● Work to complete:
A single number is the answer here: how many lines below include "Rhizobium"?

● Records for the exercise:

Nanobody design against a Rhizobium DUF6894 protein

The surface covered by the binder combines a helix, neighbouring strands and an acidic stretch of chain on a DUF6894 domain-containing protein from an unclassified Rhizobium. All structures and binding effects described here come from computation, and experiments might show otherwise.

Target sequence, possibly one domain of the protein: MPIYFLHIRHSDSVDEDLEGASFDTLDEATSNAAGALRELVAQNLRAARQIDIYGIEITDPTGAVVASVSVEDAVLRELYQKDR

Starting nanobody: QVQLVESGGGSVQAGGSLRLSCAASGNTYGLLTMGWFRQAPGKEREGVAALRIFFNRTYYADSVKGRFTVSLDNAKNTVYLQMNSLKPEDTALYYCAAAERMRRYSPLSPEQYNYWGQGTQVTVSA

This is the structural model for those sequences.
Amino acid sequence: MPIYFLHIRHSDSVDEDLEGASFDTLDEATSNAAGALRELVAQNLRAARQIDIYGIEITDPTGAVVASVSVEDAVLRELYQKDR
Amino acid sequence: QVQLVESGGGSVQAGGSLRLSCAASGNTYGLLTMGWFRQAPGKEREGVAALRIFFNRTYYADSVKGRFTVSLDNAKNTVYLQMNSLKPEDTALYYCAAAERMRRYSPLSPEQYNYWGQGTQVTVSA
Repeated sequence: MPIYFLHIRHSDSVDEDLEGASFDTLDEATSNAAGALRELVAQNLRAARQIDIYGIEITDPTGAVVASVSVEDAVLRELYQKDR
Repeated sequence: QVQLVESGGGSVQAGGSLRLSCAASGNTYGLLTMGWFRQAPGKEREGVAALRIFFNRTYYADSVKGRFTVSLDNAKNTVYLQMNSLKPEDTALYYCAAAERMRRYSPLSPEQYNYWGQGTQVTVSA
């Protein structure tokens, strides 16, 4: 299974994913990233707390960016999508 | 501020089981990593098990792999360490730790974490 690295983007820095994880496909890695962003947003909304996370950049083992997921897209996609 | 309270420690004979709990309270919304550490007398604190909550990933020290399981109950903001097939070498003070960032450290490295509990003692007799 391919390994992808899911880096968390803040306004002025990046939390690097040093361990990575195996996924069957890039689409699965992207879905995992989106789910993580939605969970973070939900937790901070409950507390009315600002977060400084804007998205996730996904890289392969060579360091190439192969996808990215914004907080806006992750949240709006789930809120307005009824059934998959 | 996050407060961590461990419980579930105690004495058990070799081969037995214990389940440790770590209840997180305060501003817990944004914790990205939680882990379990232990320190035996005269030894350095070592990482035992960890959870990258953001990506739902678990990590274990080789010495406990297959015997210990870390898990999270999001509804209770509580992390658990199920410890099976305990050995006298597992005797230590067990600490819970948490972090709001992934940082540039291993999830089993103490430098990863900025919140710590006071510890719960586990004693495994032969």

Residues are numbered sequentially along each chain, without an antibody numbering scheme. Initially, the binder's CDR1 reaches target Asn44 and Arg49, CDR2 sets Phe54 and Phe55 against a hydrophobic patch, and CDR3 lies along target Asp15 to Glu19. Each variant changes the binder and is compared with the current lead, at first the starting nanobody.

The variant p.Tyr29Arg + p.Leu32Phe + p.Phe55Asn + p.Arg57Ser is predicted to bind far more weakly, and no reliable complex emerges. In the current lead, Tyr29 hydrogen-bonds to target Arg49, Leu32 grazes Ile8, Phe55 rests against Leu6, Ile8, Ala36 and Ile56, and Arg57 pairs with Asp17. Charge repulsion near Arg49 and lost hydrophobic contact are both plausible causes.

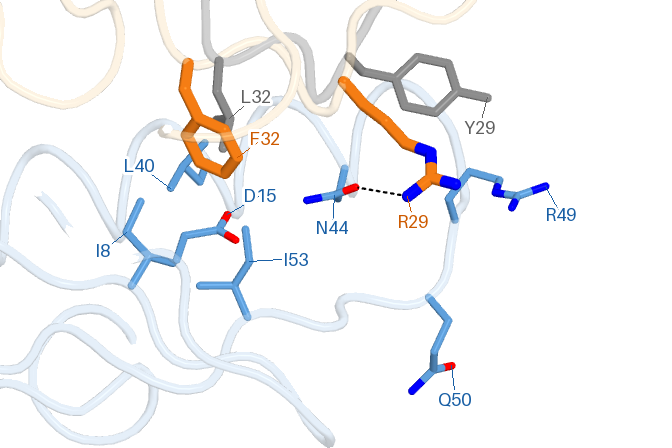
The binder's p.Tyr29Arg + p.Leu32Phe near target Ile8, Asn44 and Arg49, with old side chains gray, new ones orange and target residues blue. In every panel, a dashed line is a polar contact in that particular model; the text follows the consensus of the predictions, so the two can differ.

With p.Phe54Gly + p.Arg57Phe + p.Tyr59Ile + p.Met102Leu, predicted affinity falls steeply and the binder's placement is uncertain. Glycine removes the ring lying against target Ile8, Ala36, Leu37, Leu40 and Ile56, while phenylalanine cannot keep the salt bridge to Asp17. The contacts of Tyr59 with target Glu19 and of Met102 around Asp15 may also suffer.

● Your solution:
2